### [AIM OF THE EXERCISE]
From the records, return each line that has the word "QVQLQESGPGLVKPSETLSLTCTVSGGSISSSNYYWGWIRQPPGKGLEWIGSILYDGRSEYNPSLKSRVTISVDTSKNQFSLKMNSMTAADTAVYYCARPDGSGLGPLMAILGGPLDYWGQGTLVTVSS" in it.

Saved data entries
========================================================================
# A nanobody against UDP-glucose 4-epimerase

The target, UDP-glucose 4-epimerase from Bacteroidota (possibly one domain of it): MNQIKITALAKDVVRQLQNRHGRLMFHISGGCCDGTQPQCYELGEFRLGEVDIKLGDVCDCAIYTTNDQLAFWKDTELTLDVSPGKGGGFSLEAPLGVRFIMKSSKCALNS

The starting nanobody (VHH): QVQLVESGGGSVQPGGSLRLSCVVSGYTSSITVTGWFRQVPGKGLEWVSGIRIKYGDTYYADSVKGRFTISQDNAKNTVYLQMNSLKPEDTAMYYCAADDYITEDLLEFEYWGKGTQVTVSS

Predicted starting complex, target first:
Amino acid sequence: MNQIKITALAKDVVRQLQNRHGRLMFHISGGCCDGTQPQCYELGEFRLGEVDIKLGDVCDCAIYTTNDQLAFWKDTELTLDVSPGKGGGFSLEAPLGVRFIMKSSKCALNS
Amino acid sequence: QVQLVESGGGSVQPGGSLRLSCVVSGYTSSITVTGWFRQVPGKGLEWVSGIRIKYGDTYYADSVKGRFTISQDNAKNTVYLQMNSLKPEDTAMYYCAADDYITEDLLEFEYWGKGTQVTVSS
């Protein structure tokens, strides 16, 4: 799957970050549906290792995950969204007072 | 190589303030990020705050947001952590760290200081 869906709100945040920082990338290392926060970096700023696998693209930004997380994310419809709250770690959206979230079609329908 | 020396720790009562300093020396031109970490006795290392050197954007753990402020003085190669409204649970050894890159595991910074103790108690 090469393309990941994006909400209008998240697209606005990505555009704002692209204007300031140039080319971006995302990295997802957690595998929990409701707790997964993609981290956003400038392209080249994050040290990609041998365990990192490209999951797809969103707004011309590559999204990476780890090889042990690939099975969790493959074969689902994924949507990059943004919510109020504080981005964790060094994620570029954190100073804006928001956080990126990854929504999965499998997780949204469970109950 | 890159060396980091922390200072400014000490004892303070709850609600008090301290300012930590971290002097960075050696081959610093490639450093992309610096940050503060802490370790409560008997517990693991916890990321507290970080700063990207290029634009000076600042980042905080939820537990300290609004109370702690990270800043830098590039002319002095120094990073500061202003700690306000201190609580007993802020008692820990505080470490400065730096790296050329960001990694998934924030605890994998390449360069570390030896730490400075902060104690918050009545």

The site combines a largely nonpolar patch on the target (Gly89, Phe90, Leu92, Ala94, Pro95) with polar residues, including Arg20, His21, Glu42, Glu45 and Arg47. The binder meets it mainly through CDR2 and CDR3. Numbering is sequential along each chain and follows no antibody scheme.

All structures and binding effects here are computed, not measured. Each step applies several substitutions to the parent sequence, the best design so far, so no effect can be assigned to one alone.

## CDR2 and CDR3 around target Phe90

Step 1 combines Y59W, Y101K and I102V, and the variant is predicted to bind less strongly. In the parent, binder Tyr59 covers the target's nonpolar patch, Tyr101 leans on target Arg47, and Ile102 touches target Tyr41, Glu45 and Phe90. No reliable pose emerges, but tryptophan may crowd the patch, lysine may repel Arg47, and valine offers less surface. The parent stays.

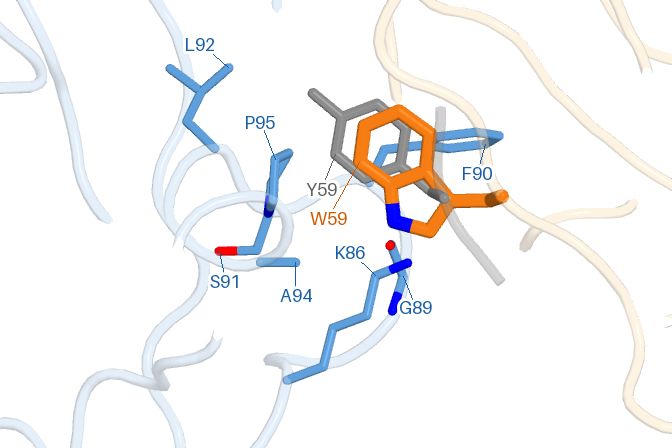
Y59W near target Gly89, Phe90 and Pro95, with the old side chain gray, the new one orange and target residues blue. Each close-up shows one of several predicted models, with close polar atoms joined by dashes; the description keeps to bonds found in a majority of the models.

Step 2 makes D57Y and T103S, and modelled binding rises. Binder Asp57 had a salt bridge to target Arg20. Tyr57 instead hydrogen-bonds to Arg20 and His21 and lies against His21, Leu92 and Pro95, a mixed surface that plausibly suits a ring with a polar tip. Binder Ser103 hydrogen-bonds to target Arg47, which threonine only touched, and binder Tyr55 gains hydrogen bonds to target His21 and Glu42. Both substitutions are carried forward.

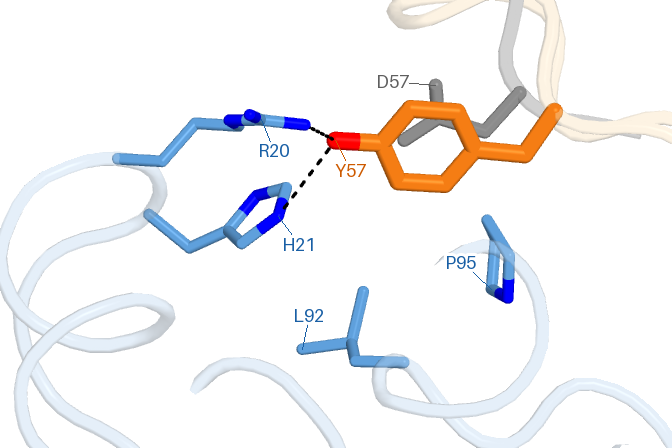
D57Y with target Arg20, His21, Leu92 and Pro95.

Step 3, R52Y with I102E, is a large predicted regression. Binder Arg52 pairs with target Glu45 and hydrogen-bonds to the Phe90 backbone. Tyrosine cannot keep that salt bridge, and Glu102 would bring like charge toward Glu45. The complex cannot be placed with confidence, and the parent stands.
========================================================================
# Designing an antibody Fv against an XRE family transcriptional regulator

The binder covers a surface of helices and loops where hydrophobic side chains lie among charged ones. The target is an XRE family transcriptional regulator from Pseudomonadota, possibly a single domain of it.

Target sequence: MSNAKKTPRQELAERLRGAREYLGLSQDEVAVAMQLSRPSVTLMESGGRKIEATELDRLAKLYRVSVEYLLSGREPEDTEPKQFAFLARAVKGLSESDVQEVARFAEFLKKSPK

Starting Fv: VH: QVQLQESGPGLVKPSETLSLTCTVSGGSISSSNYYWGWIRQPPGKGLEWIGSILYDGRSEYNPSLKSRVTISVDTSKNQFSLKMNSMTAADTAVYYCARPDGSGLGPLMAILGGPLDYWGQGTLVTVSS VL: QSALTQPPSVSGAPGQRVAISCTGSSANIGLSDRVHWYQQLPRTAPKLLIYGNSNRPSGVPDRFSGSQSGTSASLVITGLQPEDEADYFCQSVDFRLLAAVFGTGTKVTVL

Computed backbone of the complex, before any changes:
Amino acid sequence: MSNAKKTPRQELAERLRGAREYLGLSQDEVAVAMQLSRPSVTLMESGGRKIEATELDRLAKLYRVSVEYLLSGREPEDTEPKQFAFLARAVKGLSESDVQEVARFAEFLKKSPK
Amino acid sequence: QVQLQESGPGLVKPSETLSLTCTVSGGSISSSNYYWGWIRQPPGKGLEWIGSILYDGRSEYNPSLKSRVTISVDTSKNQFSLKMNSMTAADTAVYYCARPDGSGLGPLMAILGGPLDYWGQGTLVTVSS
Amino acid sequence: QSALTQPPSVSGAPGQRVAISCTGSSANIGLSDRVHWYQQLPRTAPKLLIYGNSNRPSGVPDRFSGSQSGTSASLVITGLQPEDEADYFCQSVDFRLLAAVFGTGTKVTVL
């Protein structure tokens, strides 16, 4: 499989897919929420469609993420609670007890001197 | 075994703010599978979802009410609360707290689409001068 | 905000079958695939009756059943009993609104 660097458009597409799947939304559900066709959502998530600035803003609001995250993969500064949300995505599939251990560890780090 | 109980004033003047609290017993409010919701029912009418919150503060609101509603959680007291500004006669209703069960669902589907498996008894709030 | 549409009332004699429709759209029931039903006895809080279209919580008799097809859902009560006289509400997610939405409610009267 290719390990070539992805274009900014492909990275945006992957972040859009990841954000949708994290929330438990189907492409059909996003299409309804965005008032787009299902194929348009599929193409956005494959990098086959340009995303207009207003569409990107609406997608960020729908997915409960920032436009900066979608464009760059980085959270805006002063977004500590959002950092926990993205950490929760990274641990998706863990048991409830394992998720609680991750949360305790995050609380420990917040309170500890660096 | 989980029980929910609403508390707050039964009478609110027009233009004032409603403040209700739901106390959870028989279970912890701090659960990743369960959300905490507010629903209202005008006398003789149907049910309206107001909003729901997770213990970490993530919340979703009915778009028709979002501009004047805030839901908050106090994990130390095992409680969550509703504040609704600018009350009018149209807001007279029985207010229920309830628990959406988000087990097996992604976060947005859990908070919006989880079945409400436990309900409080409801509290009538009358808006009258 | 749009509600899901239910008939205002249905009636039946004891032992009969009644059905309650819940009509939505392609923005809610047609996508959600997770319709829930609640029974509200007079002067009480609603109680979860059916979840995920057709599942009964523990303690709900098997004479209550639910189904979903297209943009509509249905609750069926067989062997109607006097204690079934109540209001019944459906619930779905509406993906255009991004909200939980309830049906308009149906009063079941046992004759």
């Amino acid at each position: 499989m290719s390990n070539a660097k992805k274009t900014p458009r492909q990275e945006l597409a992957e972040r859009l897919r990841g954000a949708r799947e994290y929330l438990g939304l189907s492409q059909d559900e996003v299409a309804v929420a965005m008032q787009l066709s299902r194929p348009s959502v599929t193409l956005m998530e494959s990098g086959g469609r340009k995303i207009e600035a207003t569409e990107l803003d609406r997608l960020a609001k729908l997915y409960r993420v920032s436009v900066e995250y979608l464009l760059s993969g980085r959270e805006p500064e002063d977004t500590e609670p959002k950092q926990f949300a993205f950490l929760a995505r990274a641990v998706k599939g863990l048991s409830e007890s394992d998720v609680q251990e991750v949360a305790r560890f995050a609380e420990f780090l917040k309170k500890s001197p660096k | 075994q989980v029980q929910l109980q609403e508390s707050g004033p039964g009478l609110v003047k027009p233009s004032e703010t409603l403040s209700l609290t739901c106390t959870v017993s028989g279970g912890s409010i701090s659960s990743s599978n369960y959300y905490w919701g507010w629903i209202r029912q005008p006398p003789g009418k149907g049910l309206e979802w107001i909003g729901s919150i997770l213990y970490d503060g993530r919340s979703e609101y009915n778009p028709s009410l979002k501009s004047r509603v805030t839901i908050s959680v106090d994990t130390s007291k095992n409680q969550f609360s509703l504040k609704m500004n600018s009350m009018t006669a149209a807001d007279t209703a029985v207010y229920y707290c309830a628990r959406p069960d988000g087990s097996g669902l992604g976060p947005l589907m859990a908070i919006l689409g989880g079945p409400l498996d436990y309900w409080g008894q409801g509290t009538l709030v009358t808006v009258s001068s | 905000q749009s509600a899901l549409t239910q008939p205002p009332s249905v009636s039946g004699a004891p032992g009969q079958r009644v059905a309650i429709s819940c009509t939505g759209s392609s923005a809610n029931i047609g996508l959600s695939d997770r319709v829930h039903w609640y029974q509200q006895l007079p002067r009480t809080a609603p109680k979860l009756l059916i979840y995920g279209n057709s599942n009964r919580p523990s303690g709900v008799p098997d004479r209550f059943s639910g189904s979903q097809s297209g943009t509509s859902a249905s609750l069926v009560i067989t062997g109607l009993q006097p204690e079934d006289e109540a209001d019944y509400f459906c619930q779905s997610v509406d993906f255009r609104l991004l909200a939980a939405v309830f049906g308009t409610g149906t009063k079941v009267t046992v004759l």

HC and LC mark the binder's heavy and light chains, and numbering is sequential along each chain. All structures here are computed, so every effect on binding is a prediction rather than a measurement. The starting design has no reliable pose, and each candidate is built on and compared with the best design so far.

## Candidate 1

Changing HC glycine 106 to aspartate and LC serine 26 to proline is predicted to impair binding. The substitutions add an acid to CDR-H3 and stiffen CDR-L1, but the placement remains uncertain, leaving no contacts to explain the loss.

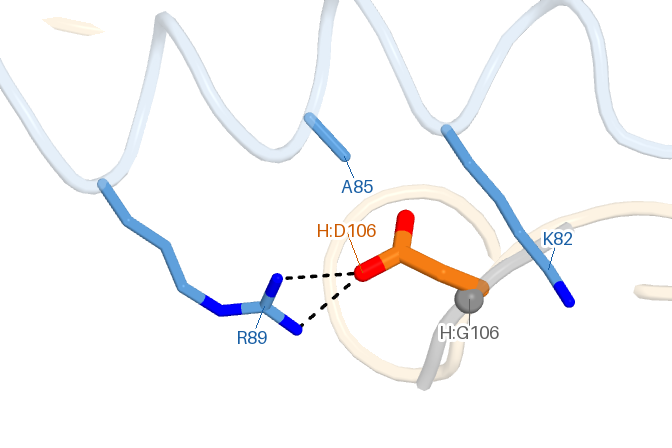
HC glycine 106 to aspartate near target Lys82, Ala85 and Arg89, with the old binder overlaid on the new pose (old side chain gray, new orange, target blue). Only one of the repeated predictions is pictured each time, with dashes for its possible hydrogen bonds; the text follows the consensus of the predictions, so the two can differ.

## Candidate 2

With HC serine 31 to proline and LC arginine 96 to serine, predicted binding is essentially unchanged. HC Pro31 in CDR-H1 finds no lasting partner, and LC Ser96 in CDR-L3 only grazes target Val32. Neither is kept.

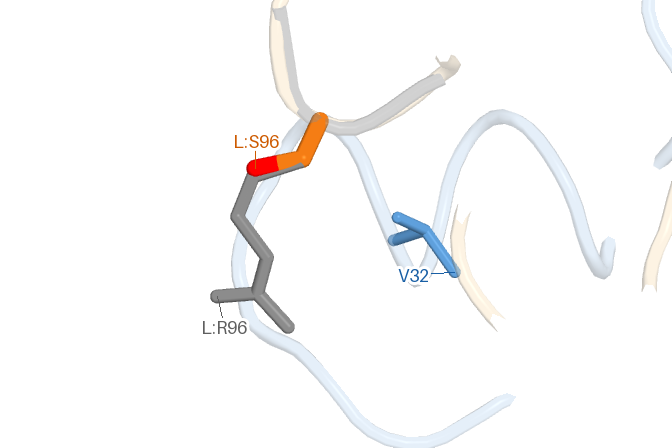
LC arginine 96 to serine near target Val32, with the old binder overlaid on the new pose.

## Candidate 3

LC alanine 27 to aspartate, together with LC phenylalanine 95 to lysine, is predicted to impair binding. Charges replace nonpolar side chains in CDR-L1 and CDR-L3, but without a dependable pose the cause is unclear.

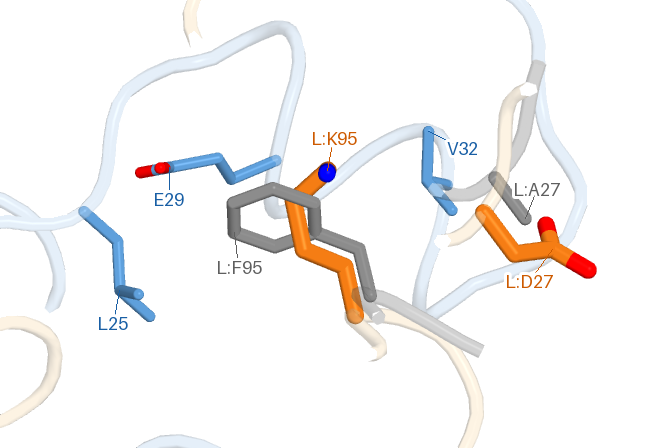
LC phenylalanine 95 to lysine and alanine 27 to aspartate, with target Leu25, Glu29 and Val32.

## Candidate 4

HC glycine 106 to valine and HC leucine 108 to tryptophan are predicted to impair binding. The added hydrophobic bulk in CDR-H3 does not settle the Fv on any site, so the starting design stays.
========================================================================
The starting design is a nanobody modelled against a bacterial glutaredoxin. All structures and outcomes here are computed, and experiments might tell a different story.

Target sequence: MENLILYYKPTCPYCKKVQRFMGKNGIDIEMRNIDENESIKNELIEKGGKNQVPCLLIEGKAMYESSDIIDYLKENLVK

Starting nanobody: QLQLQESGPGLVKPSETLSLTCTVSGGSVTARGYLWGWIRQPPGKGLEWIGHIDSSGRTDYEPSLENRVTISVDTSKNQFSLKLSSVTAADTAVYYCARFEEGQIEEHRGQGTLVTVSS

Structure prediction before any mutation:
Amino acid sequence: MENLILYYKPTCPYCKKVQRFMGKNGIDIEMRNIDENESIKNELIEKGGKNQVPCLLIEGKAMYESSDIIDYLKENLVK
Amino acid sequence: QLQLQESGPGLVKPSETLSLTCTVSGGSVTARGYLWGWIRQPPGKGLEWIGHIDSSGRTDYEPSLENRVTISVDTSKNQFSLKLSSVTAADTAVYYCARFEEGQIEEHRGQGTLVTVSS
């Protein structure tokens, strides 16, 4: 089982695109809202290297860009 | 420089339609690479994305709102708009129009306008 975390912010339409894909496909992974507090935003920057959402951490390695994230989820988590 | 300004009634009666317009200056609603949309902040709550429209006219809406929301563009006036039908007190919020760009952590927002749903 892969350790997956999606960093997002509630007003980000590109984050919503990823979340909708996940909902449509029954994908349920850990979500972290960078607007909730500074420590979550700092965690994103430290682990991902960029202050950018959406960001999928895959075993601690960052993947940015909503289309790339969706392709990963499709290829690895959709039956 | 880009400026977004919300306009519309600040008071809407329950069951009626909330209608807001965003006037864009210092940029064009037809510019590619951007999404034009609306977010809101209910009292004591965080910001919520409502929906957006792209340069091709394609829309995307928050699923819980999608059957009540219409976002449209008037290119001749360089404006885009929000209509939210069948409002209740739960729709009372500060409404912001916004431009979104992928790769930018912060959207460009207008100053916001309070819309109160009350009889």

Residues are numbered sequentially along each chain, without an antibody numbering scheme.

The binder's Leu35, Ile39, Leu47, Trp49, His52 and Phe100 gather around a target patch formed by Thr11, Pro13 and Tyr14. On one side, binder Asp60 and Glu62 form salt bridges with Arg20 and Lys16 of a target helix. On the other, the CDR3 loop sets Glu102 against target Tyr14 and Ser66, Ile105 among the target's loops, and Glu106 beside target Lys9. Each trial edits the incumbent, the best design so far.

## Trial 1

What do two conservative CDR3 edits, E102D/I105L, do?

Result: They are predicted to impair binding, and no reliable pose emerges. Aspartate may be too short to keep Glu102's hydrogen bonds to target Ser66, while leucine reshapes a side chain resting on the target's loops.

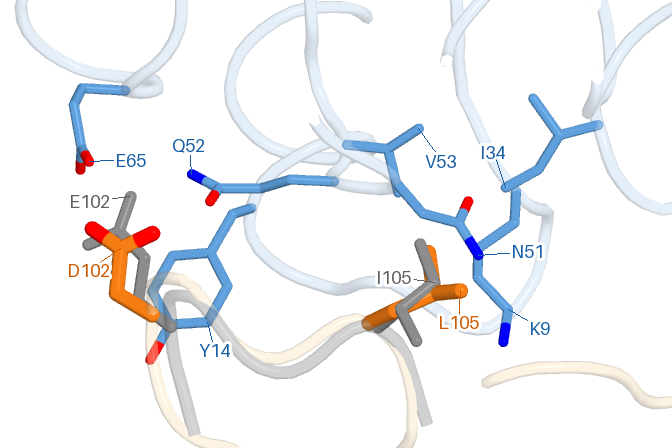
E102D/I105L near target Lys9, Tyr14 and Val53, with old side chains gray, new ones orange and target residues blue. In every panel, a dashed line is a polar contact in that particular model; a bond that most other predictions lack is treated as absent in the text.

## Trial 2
========================================================================
### [ANSWER SPACE]
Starting Fv: VH: QVQLQESGPGLVKPSETLSLTCTVSGGSISSSNYYWGWIRQPPGKGLEWIGSILYDGRSEYNPSLKSRVTISVDTSKNQFSLKMNSMTAADTAVYYCARPDGSGLGPLMAILGGPLDYWGQGTLVTVSS VL: QSALTQPPSVSGAPGQRVAISCTGSSANIGLSDRVHWYQQLPRTAPKLLIYGNSNRPSGVPDRFSGSQSGTSASLVITGLQPEDEADYFCQSVDFRLLAAVFGTGTKVTVL
Amino acid sequence: QVQLQESGPGLVKPSETLSLTCTVSGGSISSSNYYWGWIRQPPGKGLEWIGSILYDGRSEYNPSLKSRVTISVDTSKNQFSLKMNSMTAADTAVYYCARPDGSGLGPLMAILGGPLDYWGQGTLVTVSS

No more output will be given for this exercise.